---------- The data ----------

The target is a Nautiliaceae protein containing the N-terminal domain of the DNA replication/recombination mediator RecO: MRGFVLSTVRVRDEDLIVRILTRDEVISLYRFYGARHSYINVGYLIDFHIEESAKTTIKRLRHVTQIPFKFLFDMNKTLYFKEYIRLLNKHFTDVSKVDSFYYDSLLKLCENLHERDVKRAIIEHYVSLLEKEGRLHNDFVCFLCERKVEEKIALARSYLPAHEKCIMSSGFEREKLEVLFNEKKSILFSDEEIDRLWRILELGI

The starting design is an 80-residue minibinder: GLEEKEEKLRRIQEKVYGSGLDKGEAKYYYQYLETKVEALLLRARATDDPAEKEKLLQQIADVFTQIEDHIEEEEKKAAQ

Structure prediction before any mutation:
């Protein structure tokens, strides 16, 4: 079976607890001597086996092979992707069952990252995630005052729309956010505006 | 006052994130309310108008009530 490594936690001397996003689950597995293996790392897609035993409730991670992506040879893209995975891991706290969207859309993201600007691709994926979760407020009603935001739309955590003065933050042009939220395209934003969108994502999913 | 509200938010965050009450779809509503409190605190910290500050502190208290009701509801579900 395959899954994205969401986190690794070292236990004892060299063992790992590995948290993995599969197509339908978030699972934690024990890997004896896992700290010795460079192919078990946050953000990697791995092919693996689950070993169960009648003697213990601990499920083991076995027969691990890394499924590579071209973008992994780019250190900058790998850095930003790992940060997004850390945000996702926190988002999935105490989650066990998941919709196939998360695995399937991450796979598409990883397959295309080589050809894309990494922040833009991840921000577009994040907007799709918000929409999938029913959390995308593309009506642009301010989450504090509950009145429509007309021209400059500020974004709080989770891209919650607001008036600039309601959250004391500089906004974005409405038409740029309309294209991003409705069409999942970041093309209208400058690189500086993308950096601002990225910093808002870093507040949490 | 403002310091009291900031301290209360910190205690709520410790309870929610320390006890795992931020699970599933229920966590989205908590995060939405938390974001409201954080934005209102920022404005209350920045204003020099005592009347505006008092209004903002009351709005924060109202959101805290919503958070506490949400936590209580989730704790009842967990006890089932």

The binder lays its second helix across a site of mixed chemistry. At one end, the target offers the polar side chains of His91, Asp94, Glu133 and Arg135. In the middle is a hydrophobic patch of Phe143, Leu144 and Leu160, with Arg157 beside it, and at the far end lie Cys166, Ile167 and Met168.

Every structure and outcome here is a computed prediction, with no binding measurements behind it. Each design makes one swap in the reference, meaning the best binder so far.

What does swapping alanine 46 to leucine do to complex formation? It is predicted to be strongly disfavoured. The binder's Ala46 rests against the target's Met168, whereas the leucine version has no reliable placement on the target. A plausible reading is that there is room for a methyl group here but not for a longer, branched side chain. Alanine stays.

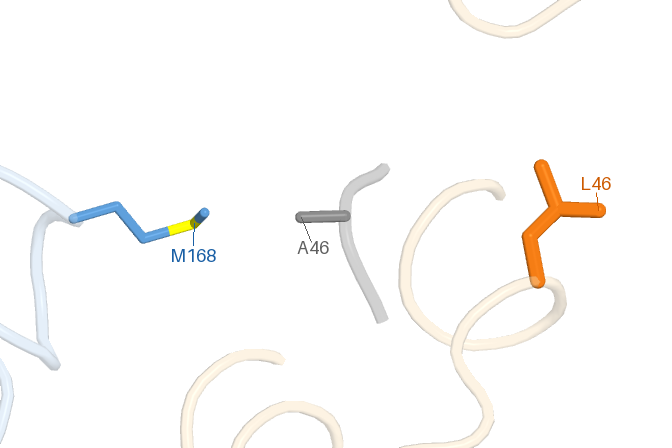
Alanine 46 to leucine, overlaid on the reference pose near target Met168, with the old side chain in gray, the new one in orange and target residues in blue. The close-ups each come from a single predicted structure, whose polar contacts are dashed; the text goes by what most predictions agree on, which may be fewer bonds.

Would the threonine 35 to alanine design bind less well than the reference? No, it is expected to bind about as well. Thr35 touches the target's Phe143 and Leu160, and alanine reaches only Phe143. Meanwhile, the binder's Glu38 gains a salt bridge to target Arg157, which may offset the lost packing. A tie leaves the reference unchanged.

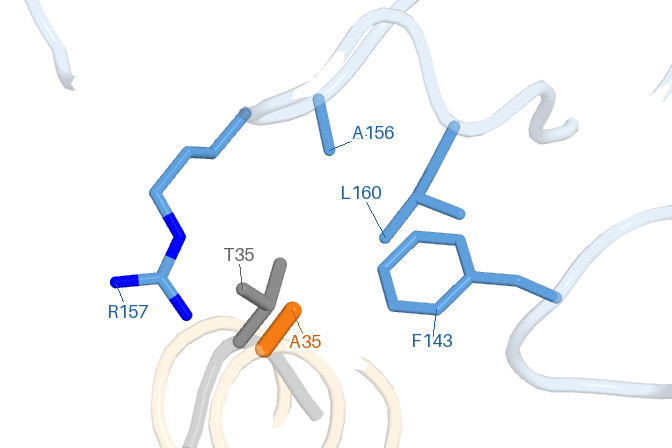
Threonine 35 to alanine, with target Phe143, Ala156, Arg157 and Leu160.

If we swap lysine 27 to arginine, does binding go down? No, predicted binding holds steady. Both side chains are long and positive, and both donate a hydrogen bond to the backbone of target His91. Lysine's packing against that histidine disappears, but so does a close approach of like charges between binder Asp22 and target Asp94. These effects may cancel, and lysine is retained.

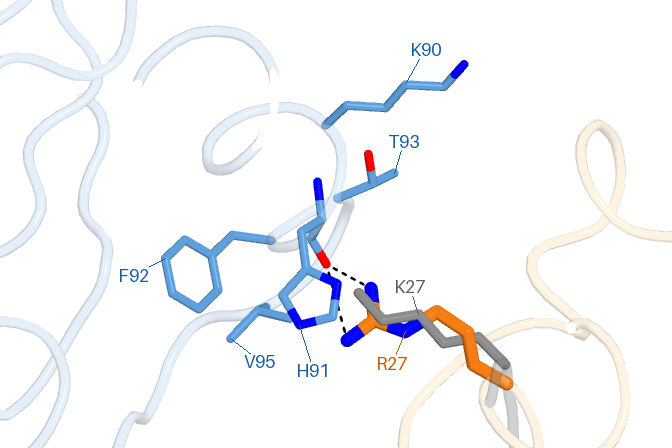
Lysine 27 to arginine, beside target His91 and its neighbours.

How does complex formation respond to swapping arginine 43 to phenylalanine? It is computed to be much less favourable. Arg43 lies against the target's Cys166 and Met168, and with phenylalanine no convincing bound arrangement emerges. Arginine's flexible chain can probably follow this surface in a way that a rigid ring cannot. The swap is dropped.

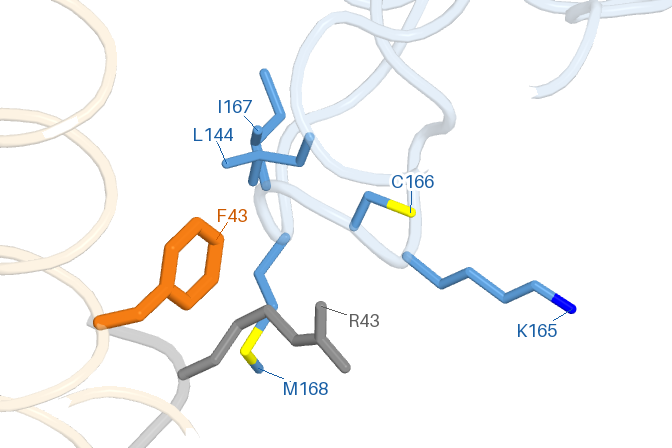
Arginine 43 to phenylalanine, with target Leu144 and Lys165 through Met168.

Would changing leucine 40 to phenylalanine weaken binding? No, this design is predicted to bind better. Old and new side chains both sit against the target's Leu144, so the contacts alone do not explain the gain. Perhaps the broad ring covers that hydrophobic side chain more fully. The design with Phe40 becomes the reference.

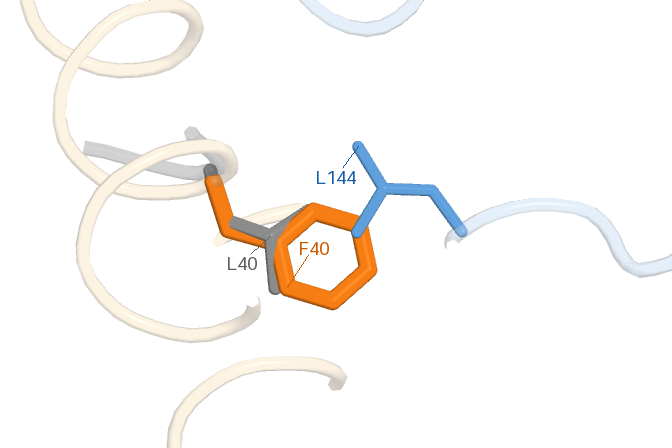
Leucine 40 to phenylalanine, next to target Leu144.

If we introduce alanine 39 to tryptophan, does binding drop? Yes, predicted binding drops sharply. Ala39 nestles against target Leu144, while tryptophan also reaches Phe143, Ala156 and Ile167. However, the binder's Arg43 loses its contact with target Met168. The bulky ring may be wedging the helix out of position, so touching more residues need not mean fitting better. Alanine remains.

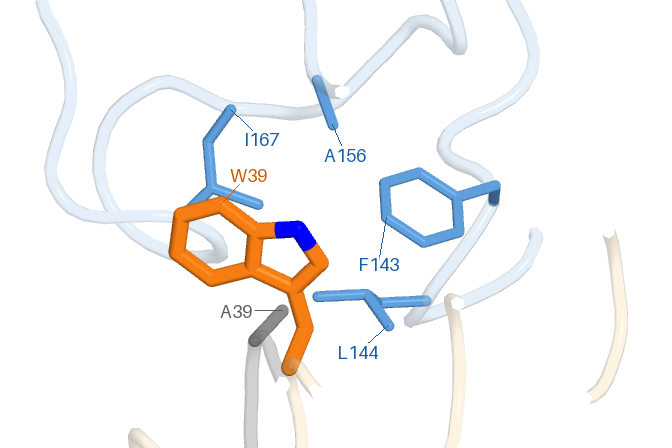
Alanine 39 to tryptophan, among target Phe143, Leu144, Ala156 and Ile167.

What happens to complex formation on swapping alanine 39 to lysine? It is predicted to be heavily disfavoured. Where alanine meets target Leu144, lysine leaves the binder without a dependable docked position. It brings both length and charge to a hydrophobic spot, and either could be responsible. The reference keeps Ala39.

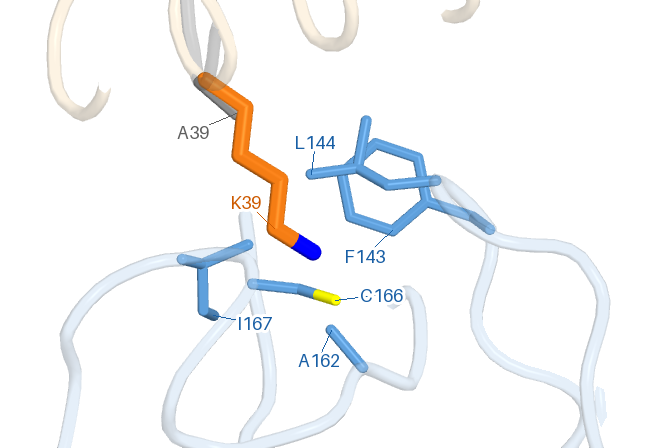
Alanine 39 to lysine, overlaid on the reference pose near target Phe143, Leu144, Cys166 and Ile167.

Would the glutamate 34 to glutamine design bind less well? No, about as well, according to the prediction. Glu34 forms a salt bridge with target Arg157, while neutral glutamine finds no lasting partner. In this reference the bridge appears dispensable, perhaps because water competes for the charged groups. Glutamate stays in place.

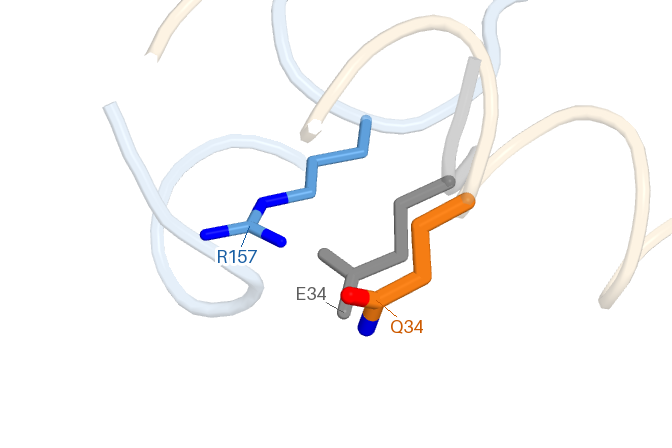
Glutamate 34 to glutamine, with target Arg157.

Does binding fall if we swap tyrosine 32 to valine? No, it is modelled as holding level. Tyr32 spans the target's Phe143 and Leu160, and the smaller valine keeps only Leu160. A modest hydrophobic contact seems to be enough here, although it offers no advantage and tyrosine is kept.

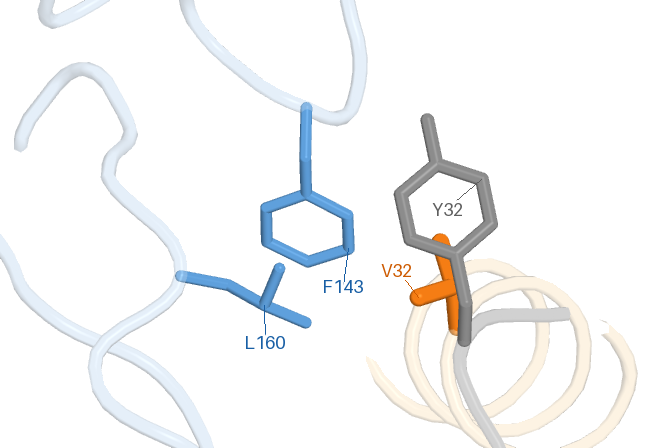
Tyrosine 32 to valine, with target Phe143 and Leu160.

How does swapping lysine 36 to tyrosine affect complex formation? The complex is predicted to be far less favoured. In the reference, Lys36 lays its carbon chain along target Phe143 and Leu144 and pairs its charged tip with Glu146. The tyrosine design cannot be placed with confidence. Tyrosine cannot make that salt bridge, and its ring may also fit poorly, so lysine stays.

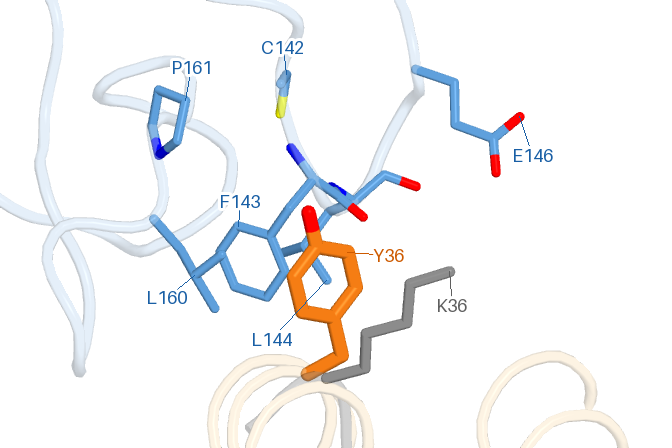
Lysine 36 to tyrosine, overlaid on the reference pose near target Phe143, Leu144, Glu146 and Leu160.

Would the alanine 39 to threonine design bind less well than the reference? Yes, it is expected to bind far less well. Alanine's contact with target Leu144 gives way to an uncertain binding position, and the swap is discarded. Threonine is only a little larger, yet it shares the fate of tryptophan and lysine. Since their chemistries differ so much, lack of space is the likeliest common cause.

----------

**Task instructions**
Considering only the records above, state the number of lines that include the word "charged", with nothing added.

**Solution for this problem**
2